Ce matin nous déjeunons sur la petite terrasse face à la mer. Jackie et Faouzi nous disent que finalement ils ne resteront pas 2 nuits comme nous mais qu’ils préfèrent partir de suite sur Trabzon, Turquie, pour tenter d’obtenir un visa Russe de transit pour rejoindre l’Ouzbékistan. On se souhaite bonne route.
Ce matin nous partons donc seuls pour la visite de Batoumi. A son approche, dans le sens nord > sud, le long de la mer Noire, c’est le port avec ses grues et les grandes tours du bord de mer qu’on voit émerger de l’horizon. Notez la piste cyclable rouge, bon ici ça va, mais en ville, elle sert de parking.


C’est par la visite du musée des arts d’Ajara que l’on commence la journée.

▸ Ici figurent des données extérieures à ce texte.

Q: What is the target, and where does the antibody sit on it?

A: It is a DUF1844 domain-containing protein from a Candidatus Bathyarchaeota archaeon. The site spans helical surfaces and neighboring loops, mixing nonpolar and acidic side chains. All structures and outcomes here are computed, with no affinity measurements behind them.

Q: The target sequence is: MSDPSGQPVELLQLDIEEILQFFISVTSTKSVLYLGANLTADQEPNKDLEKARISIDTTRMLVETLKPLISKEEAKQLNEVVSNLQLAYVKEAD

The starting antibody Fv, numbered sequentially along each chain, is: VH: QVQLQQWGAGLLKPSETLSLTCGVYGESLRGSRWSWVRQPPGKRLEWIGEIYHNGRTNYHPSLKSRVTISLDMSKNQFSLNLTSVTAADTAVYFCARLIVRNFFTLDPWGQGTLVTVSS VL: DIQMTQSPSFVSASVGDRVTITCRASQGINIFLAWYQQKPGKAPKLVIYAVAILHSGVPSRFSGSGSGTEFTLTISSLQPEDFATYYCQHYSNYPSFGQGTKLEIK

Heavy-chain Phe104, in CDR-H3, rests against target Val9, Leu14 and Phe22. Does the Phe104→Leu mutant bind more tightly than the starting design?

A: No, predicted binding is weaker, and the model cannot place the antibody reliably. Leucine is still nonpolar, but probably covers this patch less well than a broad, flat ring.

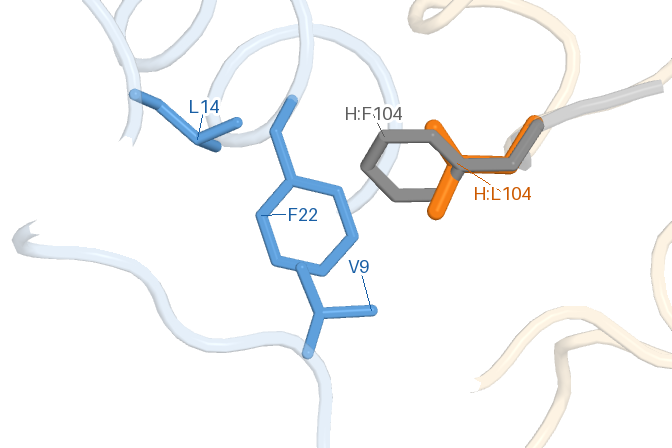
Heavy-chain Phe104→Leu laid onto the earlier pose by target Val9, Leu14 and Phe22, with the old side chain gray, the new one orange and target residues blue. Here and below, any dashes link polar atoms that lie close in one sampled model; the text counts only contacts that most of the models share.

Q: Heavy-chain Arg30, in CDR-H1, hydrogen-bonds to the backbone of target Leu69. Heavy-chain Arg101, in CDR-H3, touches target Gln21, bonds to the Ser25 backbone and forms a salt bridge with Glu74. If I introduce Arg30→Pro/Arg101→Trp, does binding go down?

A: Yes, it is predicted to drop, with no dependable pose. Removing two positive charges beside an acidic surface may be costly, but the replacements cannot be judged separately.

Cette belle et grande bâtisse de type hôtel particulier de l’extérieur, est en fait un seul et même volume cubique offrant ses quatre murs a chaque étage pour exposer des oeuvres qui déconcertent quelque peu. Beaucoup d’artistes étrangers offrant leur regard sur la Géorgie, très souvent de ses modes de vie, pastoraux ou villageois. On y trouve aussi les thèmes du portrait et des paysages mais trop peu d’artistes Georgien.nne.s sont représentés. A quelques mètres en retrait des tableaux, des sculptures de bronze de petites dimensions forment un carré plus petit a l’intérieur de celui de l’étage. Ce sont des personnages, souvent des couples, parfois des personnages seuls, une approche contemporaine pour cette exposition temporaire mais qu’on a bien du mal à situer dans ce face à face qu’elles ont avec les tableaux, couvant eux une vaste période de 1880 à nos jours.
Ça déroute mais ça et là, forcément, quelques pièces semblent émerger de l’ensemble.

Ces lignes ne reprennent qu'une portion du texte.